Before returning the data, strip out the pictures and keep everything else exactly the same.

BEGIN RECORDS SHOWN

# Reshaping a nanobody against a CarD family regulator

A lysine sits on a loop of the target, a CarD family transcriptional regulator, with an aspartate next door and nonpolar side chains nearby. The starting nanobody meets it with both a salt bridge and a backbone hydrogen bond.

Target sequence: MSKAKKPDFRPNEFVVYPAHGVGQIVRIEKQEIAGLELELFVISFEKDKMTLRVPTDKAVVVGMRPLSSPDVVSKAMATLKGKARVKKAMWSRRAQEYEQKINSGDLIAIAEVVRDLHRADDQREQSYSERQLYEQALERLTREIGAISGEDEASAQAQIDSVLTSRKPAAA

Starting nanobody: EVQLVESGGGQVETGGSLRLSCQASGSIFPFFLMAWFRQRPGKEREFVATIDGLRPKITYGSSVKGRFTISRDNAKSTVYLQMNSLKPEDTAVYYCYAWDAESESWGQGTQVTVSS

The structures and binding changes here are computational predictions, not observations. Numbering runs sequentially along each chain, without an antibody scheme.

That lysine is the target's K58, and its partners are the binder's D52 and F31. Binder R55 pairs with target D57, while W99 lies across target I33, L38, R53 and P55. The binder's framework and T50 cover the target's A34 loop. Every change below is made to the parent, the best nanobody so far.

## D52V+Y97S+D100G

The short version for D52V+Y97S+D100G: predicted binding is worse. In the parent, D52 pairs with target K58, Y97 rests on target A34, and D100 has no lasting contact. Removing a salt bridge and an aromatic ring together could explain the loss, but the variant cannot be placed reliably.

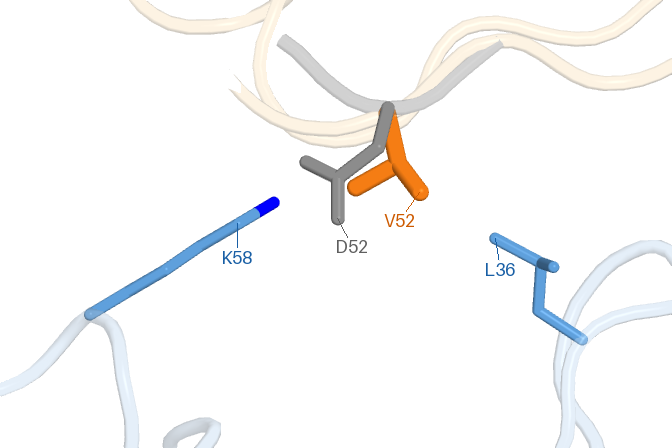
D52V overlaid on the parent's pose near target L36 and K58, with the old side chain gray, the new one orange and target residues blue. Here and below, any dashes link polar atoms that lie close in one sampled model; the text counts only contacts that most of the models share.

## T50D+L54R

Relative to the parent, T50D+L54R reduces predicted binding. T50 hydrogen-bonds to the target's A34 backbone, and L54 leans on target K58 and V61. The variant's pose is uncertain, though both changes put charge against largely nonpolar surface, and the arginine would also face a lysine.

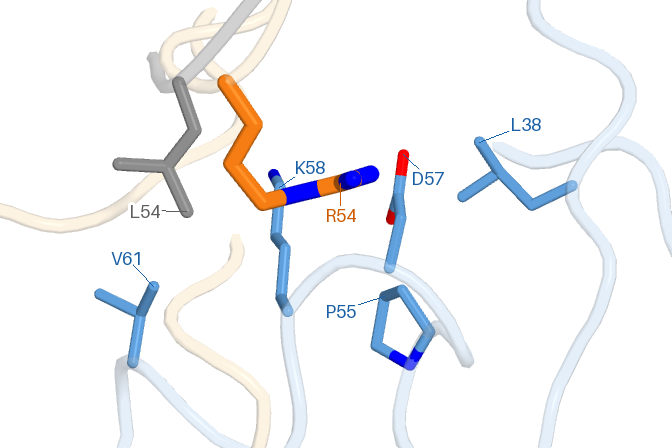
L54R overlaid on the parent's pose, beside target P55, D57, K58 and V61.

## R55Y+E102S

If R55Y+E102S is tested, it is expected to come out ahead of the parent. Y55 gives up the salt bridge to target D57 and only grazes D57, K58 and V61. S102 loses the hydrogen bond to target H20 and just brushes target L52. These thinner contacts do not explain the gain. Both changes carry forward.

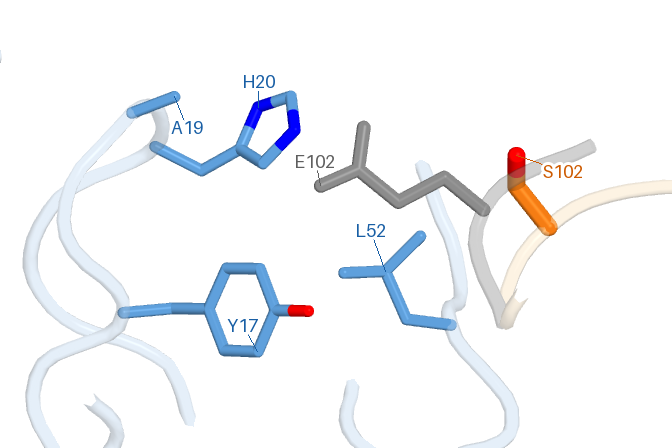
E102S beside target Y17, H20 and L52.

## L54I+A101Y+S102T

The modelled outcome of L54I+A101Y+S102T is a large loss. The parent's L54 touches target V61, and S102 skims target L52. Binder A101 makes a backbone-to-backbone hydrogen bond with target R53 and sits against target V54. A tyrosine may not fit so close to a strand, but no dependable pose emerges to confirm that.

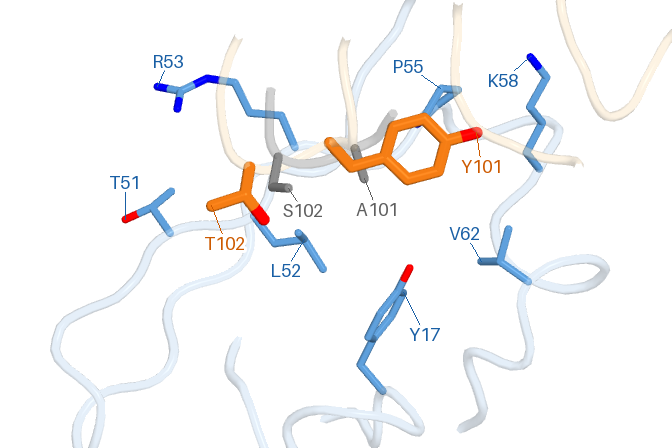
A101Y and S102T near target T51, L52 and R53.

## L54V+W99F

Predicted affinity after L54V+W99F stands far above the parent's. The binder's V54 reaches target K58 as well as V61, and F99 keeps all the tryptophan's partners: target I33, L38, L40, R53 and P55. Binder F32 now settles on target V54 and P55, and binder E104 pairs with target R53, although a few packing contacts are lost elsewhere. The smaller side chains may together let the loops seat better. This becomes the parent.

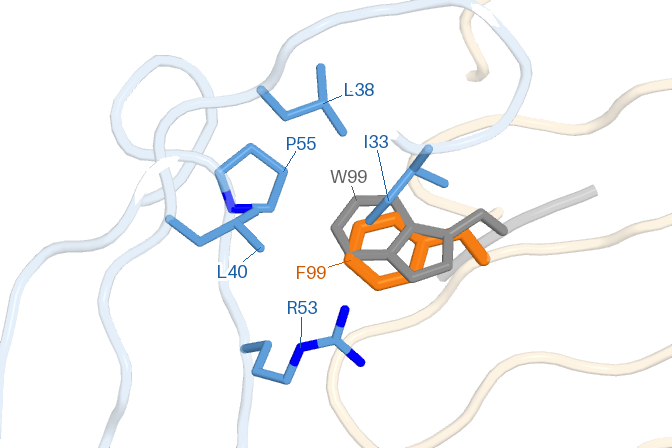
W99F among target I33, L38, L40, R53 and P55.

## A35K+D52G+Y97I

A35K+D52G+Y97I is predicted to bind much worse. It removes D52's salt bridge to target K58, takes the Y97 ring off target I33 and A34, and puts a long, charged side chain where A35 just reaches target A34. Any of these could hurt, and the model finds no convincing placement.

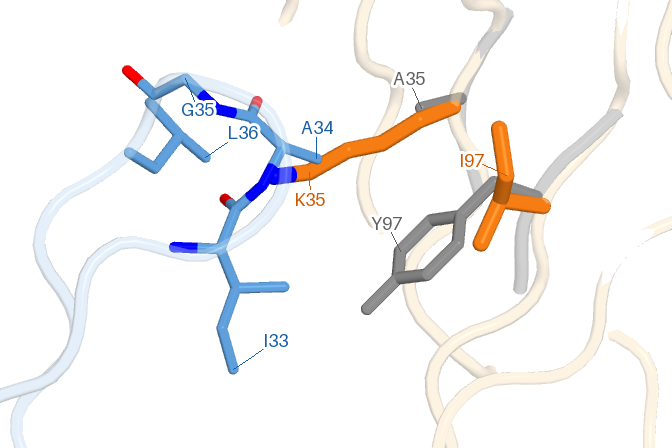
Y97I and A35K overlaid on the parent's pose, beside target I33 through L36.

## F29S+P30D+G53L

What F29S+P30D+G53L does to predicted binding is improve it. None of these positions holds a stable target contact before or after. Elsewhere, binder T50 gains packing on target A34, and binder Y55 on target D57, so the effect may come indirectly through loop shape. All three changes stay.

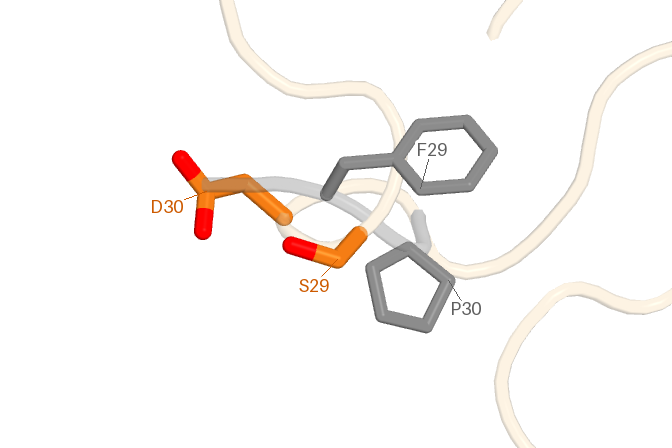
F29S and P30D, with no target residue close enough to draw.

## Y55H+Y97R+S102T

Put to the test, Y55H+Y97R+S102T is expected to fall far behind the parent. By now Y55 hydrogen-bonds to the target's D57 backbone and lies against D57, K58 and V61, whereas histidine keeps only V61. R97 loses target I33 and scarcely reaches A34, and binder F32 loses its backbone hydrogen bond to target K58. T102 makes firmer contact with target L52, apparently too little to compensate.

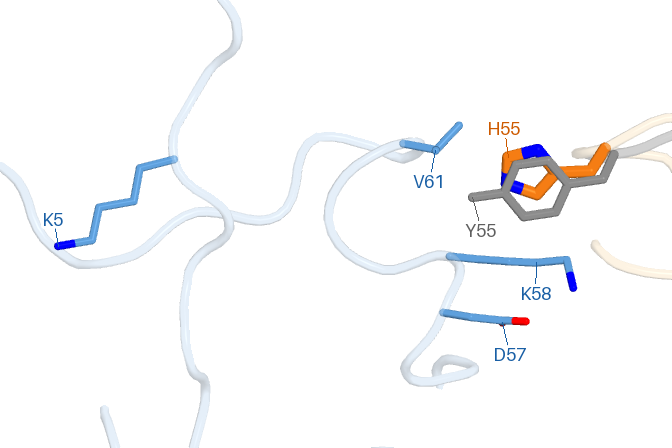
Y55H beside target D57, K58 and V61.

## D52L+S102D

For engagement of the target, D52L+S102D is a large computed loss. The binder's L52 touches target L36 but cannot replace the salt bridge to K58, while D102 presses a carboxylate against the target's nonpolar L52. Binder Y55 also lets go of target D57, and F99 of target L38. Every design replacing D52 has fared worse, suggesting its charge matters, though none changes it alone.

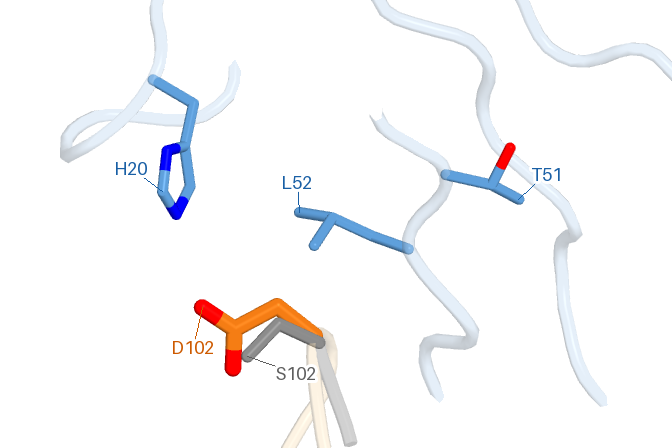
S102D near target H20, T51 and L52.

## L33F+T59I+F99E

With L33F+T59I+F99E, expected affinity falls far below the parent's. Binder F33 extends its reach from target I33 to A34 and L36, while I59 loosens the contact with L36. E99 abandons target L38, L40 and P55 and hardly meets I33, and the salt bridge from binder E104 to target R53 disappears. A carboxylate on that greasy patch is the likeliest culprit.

END RECORDS SHOWN

RESPONSE AREA:
# Reshaping a nanobody against a CarD family regulator

A lysine sits on a loop of the target, a CarD family transcriptional regulator, with an aspartate next door and nonpolar side chains nearby. The starting nanobody meets it with both a salt bridge and a backbone hydrogen bond.

Target sequence: MSKAKKPDFRPNEFVVYPAHGVGQIVRIEKQEIAGLELELFVISFEKDKMTLRVPTDKAVVVGMRPLSSPDVVSKAMATLKGKARVKKAMWSRRAQEYEQKINSGDLIAIAEVVRDLHRADDQREQSYSERQLYEQALERLTREIGAISGEDEASAQAQIDSVLTSRKPAAA

Starting nanobody: EVQLVESGGGQVETGGSLRLSCQASGSIFPFFLMAWFRQRPGKEREFVATIDGLRPKITYGSSVKGRFTISRDNAKSTVYLQMNSLKPEDTAVYYCYAWDAESESWGQGTQVTVSS

The structures and binding changes here are computational predictions, not observations. Numbering runs sequentially along each chain, without an antibody scheme.

That lysine is the target's K58, and its partners are the binder's D52 and F31. Binder R55 pairs with target D57, while W99 lies across target I33, L38, R53 and P55. The binder's framework and T50 cover the target's A34 loop. Every change below is made to the parent, the best nanobody so far.

## D52V+Y97S+D100G

The short version for D52V+Y97S+D100G: predicted binding is worse. In the parent, D52 pairs with target K58, Y97 rests on target A34, and D100 has no lasting contact. Removing a salt bridge and an aromatic ring together could explain the loss, but the variant cannot be placed reliably.

D52V overlaid on the parent's pose near target L36 and K58, with the old side chain gray, the new one orange and target residues blue. Here and below, any dashes link polar atoms that lie close in one sampled model; the text counts only contacts that most of the models share.

## T50D+L54R

Relative to the parent, T50D+L54R reduces predicted binding. T50 hydrogen-bonds to the target's A34 backbone, and L54 leans on target K58 and V61. The variant's pose is uncertain, though both changes put charge against largely nonpolar surface, and the arginine would also face a lysine.

L54R overlaid on the parent's pose, beside target P55, D57, K58 and V61.

## R55Y+E102S

If R55Y+E102S is tested, it is expected to come out ahead of the parent. Y55 gives up the salt bridge to target D57 and only grazes D57, K58 and V61. S102 loses the hydrogen bond to target H20 and just brushes target L52. These thinner contacts do not explain the gain. Both changes carry forward.

E102S beside target Y17, H20 and L52.

## L54I+A101Y+S102T

The modelled outcome of L54I+A101Y+S102T is a large loss. The parent's L54 touches target V61, and S102 skims target L52. Binder A101 makes a backbone-to-backbone hydrogen bond with target R53 and sits against target V54. A tyrosine may not fit so close to a strand, but no dependable pose emerges to confirm that.

A101Y and S102T near target T51, L52 and R53.

## L54V+W99F

Predicted affinity after L54V+W99F stands far above the parent's. The binder's V54 reaches target K58 as well as V61, and F99 keeps all the tryptophan's partners: target I33, L38, L40, R53 and P55. Binder F32 now settles on target V54 and P55, and binder E104 pairs with target R53, although a few packing contacts are lost elsewhere. The smaller side chains may together let the loops seat better. This becomes the parent.

W99F among target I33, L38, L40, R53 and P55.

## A35K+D52G+Y97I

A35K+D52G+Y97I is predicted to bind much worse. It removes D52's salt bridge to target K58, takes the Y97 ring off target I33 and A34, and puts a long, charged side chain where A35 just reaches target A34. Any of these could hurt, and the model finds no convincing placement.

Y97I and A35K overlaid on the parent's pose, beside target I33 through L36.

## F29S+P30D+G53L

What F29S+P30D+G53L does to predicted binding is improve it. None of these positions holds a stable target contact before or after. Elsewhere, binder T50 gains packing on target A34, and binder Y55 on target D57, so the effect may come indirectly through loop shape. All three changes stay.

F29S and P30D, with no target residue close enough to draw.

## Y55H+Y97R+S102T

Put to the test, Y55H+Y97R+S102T is expected to fall far behind the parent. By now Y55 hydrogen-bonds to the target's D57 backbone and lies against D57, K58 and V61, whereas histidine keeps only V61. R97 loses target I33 and scarcely reaches A34, and binder F32 loses its backbone hydrogen bond to target K58. T102 makes firmer contact with target L52, apparently too little to compensate.

Y55H beside target D57, K58 and V61.

## D52L+S102D

For engagement of the target, D52L+S102D is a large computed loss. The binder's L52 touches target L36 but cannot replace the salt bridge to K58, while D102 presses a carboxylate against the target's nonpolar L52. Binder Y55 also lets go of target D57, and F99 of target L38. Every design replacing D52 has fared worse, suggesting its charge matters, though none changes it alone.

S102D near target H20, T51 and L52.

## L33F+T59I+F99E

With L33F+T59I+F99E, expected affinity falls far below the parent's. Binder F33 extends its reach from target I33 to A34 and L36, while I59 loosens the contact with L36. E99 abandons target L38, L40 and P55 and hardly meets I33, and the salt bridge from binder E104 to target R53 disappears. A carboxylate on that greasy patch is the likeliest culprit.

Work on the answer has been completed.